* [YOUR GOAL]
Would you restate every entry that follows, word for word, and leave out the pictures?

* [DATA FOR THE TASK]
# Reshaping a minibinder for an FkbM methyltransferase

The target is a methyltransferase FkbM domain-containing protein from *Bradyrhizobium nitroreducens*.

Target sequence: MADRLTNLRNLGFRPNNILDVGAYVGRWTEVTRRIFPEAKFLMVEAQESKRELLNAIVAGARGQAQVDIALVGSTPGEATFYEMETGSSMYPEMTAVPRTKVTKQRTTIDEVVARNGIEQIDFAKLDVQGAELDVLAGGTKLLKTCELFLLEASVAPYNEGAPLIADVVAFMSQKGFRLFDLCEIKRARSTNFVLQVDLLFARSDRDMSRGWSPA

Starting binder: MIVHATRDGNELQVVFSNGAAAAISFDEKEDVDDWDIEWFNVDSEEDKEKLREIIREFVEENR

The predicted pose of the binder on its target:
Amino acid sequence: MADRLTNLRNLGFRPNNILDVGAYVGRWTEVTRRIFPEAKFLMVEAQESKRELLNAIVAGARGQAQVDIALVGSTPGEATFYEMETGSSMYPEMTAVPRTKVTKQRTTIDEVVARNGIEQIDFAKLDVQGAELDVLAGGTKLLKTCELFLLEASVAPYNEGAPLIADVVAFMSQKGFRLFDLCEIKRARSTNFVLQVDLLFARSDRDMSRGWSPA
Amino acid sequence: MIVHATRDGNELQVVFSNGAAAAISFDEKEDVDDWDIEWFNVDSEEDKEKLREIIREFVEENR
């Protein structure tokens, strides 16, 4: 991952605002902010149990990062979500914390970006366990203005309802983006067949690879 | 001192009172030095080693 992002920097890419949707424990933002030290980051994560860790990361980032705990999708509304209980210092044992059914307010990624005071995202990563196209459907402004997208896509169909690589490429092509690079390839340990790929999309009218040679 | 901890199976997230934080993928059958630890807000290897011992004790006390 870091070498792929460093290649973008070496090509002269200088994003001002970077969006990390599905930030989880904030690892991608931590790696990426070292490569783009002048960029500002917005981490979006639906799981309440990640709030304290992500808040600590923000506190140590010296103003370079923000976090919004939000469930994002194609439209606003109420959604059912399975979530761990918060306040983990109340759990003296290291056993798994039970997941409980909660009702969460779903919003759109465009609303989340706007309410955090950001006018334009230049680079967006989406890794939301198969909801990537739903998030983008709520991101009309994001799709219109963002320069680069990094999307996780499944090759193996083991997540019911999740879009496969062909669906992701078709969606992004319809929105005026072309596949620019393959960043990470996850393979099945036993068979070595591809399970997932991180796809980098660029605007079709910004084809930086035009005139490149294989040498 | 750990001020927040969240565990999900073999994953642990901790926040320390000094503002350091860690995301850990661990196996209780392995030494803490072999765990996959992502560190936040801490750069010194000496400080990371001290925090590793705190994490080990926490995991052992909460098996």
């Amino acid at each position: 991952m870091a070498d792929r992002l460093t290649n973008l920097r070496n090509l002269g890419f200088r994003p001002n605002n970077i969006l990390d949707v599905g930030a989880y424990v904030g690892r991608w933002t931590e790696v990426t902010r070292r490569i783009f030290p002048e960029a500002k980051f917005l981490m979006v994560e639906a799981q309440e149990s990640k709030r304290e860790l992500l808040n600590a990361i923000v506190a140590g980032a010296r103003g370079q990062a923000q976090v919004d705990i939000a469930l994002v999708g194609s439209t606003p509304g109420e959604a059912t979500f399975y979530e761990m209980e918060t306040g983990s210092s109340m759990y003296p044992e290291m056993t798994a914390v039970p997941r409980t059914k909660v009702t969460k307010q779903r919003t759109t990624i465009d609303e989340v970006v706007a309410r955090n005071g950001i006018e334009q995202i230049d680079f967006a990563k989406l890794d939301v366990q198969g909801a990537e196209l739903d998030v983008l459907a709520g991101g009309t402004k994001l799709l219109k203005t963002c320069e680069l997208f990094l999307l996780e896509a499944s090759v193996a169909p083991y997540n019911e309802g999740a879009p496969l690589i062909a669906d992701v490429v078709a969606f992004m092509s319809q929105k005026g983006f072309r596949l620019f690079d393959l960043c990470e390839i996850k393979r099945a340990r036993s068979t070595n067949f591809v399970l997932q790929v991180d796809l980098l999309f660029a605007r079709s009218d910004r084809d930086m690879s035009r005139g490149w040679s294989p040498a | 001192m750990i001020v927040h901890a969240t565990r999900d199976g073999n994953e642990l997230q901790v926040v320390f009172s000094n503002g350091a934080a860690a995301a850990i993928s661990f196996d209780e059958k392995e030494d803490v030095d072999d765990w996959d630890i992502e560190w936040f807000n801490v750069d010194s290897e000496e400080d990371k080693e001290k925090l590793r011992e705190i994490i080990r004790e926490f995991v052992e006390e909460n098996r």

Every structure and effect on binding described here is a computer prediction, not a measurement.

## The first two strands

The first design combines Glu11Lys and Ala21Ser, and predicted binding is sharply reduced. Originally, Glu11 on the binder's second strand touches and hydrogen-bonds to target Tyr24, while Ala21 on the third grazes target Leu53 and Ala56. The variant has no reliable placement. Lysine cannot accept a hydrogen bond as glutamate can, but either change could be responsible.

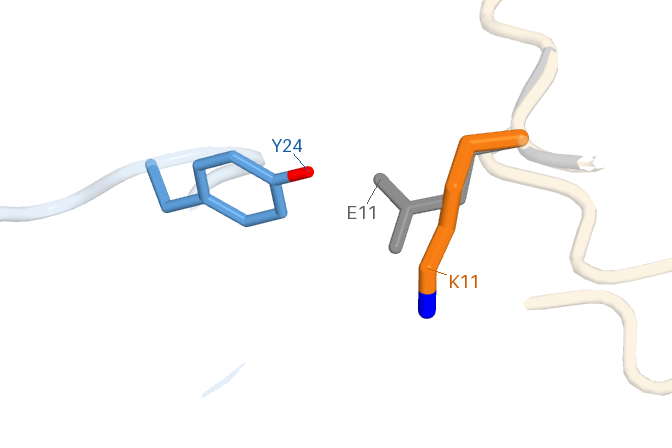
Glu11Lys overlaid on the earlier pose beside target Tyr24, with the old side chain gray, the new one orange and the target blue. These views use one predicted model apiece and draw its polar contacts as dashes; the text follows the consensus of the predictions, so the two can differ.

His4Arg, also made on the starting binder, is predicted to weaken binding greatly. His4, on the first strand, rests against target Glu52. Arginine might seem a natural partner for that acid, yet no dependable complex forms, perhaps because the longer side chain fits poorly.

* [THE COMPLETED TASK]
# Reshaping a minibinder for an FkbM methyltransferase

The target is a methyltransferase FkbM domain-containing protein from *Bradyrhizobium nitroreducens*.

Target sequence: MADRLTNLRNLGFRPNNILDVGAYVGRWTEVTRRIFPEAKFLMVEAQESKRELLNAIVAGARGQAQVDIALVGSTPGEATFYEMETGSSMYPEMTAVPRTKVTKQRTTIDEVVARNGIEQIDFAKLDVQGAELDVLAGGTKLLKTCELFLLEASVAPYNEGAPLIADVVAFMSQKGFRLFDLCEIKRARSTNFVLQVDLLFARSDRDMSRGWSPA

Starting binder: MIVHATRDGNELQVVFSNGAAAAISFDEKEDVDDWDIEWFNVDSEEDKEKLREIIREFVEENR

The predicted pose of the binder on its target:
Amino acid sequence: MADRLTNLRNLGFRPNNILDVGAYVGRWTEVTRRIFPEAKFLMVEAQESKRELLNAIVAGARGQAQVDIALVGSTPGEATFYEMETGSSMYPEMTAVPRTKVTKQRTTIDEVVARNGIEQIDFAKLDVQGAELDVLAGGTKLLKTCELFLLEASVAPYNEGAPLIADVVAFMSQKGFRLFDLCEIKRARSTNFVLQVDLLFARSDRDMSRGWSPA
Amino acid sequence: MIVHATRDGNELQVVFSNGAAAAISFDEKEDVDDWDIEWFNVDSEEDKEKLREIIREFVEENR
């Protein structure tokens, strides 16, 4: 991952605002902010149990990062979500914390970006366990203005309802983006067949690879 | 001192009172030095080693 992002920097890419949707424990933002030290980051994560860790990361980032705990999708509304209980210092044992059914307010990624005071995202990563196209459907402004997208896509169909690589490429092509690079390839340990790929999309009218040679 | 901890199976997230934080993928059958630890807000290897011992004790006390 870091070498792929460093290649973008070496090509002269200088994003001002970077969006990390599905930030989880904030690892991608931590790696990426070292490569783009002048960029500002917005981490979006639906799981309440990640709030304290992500808040600590923000506190140590010296103003370079923000976090919004939000469930994002194609439209606003109420959604059912399975979530761990918060306040983990109340759990003296290291056993798994039970997941409980909660009702969460779903919003759109465009609303989340706007309410955090950001006018334009230049680079967006989406890794939301198969909801990537739903998030983008709520991101009309994001799709219109963002320069680069990094999307996780499944090759193996083991997540019911999740879009496969062909669906992701078709969606992004319809929105005026072309596949620019393959960043990470996850393979099945036993068979070595591809399970997932991180796809980098660029605007079709910004084809930086035009005139490149294989040498 | 750990001020927040969240565990999900073999994953642990901790926040320390000094503002350091860690995301850990661990196996209780392995030494803490072999765990996959992502560190936040801490750069010194000496400080990371001290925090590793705190994490080990926490995991052992909460098996």
């Amino acid at each position: 991952m870091a070498d792929r992002l460093t290649n973008l920097r070496n090509l002269g890419f200088r994003p001002n605002n970077i969006l990390d949707v599905g930030a989880y424990v904030g690892r991608w933002t931590e790696v990426t902010r070292r490569i783009f030290p002048e960029a500002k980051f917005l981490m979006v994560e639906a799981q309440e149990s990640k709030r304290e860790l992500l808040n600590a990361i923000v506190a140590g980032a010296r103003g370079q990062a923000q976090v919004d705990i939000a469930l994002v999708g194609s439209t606003p509304g109420e959604a059912t979500f399975y979530e761990m209980e918060t306040g983990s210092s109340m759990y003296p044992e290291m056993t798994a914390v039970p997941r409980t059914k909660v009702t969460k307010q779903r919003t759109t990624i465009d609303e989340v970006v706007a309410r955090n005071g950001i006018e334009q995202i230049d680079f967006a990563k989406l890794d939301v366990q198969g909801a990537e196209l739903d998030v983008l459907a709520g991101g009309t402004k994001l799709l219109k203005t963002c320069e680069l997208f990094l999307l996780e896509a499944s090759v193996a169909p083991y997540n019911e309802g999740a879009p496969l690589i062909a669906d992701v490429v078709a969606f992004m092509s319809q929105k005026g983006f072309r596949l620019f690079d393959l960043c990470e390839i996850k393979r099945a340990r036993s068979t070595n067949f591809v399970l997932q790929v991180d796809l980098l999309f660029a605007r079709s009218d910004r084809d930086m690879s035009r005139g490149w040679s294989p040498a | 001192m750990i001020v927040h901890a969240t565990r999900d199976g073999n994953e642990l997230q901790v926040v320390f009172s000094n503002g350091a934080a860690a995301a850990i993928s661990f196996d209780e059958k392995e030494d803490v030095d072999d765990w996959d630890i992502e560190w936040f807000n801490v750069d010194s290897e000496e400080d990371k080693e001290k925090l590793r011992e705190i994490i080990r004790e926490f995991v052992e006390e909460n098996r």

Every structure and effect on binding described here is a computer prediction, not a measurement.

## The first two strands

The first design combines Glu11Lys and Ala21Ser, and predicted binding is sharply reduced. Originally, Glu11 on the binder's second strand touches and hydrogen-bonds to target Tyr24, while Ala21 on the third grazes target Leu53 and Ala56. The variant has no reliable placement. Lysine cannot accept a hydrogen bond as glutamate can, but either change could be responsible.

Glu11Lys overlaid on the earlier pose beside target Tyr24, with the old side chain gray, the new one orange and the target blue. These views use one predicted model apiece and draw its polar contacts as dashes; the text follows the consensus of the predictions, so the two can differ.

His4Arg, also made on the starting binder, is predicted to weaken binding greatly. His4, on the first strand, rests against target Glu52. Arginine might seem a natural partner for that acid, yet no dependable complex forms, perhaps because the longer side chain fits poorly.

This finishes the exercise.